The knee consists of two joints, the tibiofemoral joint and the patellofemoral joint. Within the tibiofemoral joint, the distal femur (comprised of the medial and lateral femoral condyles) articulates with the proximal tibia (comprised of the medial and lateral tibial condyles) (Figure 274-1). The medial and lateral menisci are situated between the articular surfaces, and the menisci provide cushion, lubrication, and resistance to articular wear (Figure 274-2). In the patellofemoral joint, the patella articulates with the distal femur along the anterior depression called the patellofemoral groove during flexion and extension of the knee. The patella is stabilized by the patellar tendon and medial retinaculum.
The supracondylar and condylar areas of the femur, and the medial and subcondylar areas of the tibia.
Ligaments of the right knee joint. The articular capsule and the patella have been removed.
There are four ligaments in the knee: the anterior cruciate ligament, the posterior cruciate ligament, and the medial and lateral collateral ligaments (Figure 274-2). These ligaments provide strength and stability to the knee. The posterior aspect of the knee, the popliteal fossa, contains the popliteal artery and vein, the common peroneal nerve, and the tibial nerve (Figure 274-3).
Posterior knee: popliteal fossa anatomy.
Determine the mechanism of knee injury and review all prior orthopedic injuries or surgical procedures.
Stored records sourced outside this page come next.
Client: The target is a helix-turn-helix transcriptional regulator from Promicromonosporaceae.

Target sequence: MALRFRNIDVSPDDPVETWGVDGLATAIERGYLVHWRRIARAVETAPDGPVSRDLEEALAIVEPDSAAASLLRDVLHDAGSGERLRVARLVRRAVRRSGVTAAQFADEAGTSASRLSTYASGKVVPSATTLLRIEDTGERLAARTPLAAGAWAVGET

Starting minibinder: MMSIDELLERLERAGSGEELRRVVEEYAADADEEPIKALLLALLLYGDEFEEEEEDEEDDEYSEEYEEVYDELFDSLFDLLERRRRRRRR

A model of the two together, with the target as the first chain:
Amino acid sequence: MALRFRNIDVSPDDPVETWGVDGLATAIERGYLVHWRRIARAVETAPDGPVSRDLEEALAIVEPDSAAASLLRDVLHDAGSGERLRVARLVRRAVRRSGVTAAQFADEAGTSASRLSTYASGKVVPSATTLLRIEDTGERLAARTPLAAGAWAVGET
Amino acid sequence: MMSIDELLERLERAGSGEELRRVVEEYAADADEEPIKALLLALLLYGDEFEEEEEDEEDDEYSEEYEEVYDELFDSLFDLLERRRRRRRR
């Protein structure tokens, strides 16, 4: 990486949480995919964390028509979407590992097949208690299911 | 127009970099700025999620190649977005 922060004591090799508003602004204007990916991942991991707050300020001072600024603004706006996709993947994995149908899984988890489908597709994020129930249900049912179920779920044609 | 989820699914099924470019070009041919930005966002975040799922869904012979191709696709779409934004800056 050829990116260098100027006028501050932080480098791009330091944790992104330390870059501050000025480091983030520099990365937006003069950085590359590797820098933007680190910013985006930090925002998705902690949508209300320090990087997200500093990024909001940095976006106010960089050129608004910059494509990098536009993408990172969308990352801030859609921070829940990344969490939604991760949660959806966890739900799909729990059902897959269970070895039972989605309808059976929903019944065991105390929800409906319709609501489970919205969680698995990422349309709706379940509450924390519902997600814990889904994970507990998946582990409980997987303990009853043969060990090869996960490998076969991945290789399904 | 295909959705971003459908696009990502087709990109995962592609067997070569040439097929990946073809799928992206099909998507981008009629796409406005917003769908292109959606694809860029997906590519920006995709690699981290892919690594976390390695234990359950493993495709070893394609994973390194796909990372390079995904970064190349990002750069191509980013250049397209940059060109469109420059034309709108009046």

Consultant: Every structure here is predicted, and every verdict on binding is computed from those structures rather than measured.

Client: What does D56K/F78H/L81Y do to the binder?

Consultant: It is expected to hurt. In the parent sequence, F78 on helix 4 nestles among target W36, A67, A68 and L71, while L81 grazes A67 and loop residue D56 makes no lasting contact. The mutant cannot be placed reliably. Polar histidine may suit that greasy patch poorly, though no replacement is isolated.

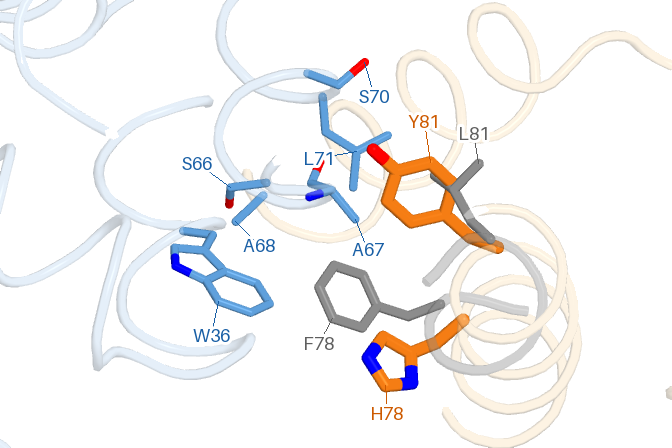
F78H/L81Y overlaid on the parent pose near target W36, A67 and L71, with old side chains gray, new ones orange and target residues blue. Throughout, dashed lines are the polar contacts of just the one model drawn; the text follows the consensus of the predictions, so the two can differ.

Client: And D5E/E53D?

Compare contralateral noninjured or normal joint with the injured joint, especially during ligament stress testing.
The first examination is usually the easiest to perform and may be the most valid, as a patient’s anticipatory pain or an effusion limiting the examination may not have yet developed.
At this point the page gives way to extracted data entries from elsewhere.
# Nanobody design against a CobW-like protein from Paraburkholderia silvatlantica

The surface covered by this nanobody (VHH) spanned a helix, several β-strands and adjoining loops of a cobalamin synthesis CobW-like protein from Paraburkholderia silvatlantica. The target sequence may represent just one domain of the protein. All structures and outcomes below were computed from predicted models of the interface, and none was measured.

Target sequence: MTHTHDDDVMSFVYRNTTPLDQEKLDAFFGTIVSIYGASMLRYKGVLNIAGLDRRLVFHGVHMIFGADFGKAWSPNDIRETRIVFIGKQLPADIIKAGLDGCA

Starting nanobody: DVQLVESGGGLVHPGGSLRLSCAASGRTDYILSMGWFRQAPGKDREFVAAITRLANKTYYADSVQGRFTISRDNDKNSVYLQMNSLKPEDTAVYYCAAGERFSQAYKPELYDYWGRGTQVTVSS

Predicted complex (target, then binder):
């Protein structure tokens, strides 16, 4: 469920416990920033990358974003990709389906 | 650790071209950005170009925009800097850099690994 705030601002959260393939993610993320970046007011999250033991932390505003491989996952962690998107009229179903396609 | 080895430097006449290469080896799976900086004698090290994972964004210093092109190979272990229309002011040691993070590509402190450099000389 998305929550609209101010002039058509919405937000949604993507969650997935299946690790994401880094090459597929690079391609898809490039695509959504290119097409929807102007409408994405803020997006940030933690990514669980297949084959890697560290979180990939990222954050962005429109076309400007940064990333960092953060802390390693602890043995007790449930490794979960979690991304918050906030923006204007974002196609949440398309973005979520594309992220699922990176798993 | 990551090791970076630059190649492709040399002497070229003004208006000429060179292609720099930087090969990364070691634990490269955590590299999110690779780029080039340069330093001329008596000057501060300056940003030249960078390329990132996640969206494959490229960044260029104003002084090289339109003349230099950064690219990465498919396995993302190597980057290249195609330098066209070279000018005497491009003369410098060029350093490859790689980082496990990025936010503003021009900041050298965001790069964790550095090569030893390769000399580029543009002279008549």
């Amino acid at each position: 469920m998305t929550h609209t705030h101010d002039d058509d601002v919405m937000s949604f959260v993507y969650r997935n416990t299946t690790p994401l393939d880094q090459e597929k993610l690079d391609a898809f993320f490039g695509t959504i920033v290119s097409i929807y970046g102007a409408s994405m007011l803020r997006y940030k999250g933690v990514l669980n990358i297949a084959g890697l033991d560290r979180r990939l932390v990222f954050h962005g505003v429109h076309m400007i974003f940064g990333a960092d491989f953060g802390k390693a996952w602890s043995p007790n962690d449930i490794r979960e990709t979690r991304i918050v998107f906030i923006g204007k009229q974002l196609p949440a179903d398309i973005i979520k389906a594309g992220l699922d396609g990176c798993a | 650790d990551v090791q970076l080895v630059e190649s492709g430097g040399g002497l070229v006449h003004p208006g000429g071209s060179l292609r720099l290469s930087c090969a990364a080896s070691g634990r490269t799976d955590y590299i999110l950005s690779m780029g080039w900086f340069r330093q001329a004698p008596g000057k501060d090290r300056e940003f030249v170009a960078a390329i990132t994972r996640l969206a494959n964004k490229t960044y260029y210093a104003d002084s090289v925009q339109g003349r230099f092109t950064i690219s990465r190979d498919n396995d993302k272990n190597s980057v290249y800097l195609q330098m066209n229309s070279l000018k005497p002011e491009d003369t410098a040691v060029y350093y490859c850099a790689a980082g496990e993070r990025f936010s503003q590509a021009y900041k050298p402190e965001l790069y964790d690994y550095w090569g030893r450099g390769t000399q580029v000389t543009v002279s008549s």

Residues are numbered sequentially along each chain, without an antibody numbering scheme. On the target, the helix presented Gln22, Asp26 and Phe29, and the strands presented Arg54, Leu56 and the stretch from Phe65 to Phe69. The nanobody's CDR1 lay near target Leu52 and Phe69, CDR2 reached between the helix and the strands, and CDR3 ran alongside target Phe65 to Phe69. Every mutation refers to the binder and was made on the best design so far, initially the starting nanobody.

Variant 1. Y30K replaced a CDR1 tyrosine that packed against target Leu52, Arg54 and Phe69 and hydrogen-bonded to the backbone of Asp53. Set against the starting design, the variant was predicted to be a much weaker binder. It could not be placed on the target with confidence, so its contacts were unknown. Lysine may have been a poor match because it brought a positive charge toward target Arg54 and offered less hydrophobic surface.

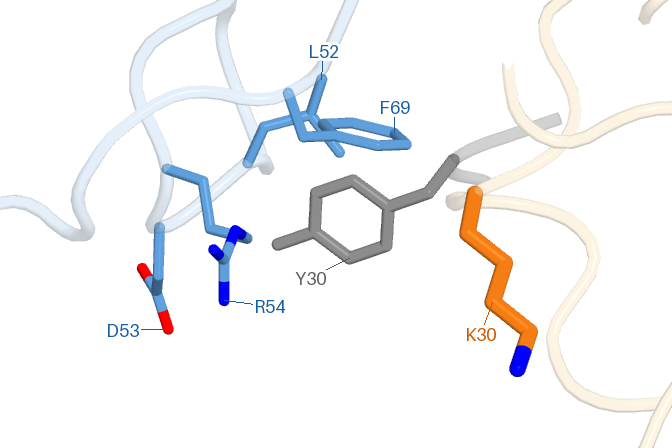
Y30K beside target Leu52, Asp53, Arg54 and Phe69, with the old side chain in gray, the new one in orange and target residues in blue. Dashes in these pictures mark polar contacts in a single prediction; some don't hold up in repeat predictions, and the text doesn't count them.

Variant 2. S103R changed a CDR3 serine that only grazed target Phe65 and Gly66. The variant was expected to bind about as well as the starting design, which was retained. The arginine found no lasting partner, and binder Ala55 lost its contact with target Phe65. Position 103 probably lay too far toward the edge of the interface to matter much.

Assess gait (if possible) and the ability to perform a straight leg raise (evaluates the extensor complex). Evaluate the knee for ecchymoses, swelling (extra-articular fluid), effusion (intra-articular fluid), masses, patella location and size, muscle mass, erythema, and evidence of local trauma. With the patient supine, determine whether leg lengths are equal or unequal. Ask the patient to demonstrate the best possible active range of motion. Assess distal neurovascular function. Palpate the nontender areas first and work toward the tender area to minimize patient apprehension. Include palpation of the patella, patellar facets, proximal fibula, and femoral and tibial condyles for pain and crepitus. Make note of joint effusion, tenderness, increased temperature, strength, sensation, and location of pulses.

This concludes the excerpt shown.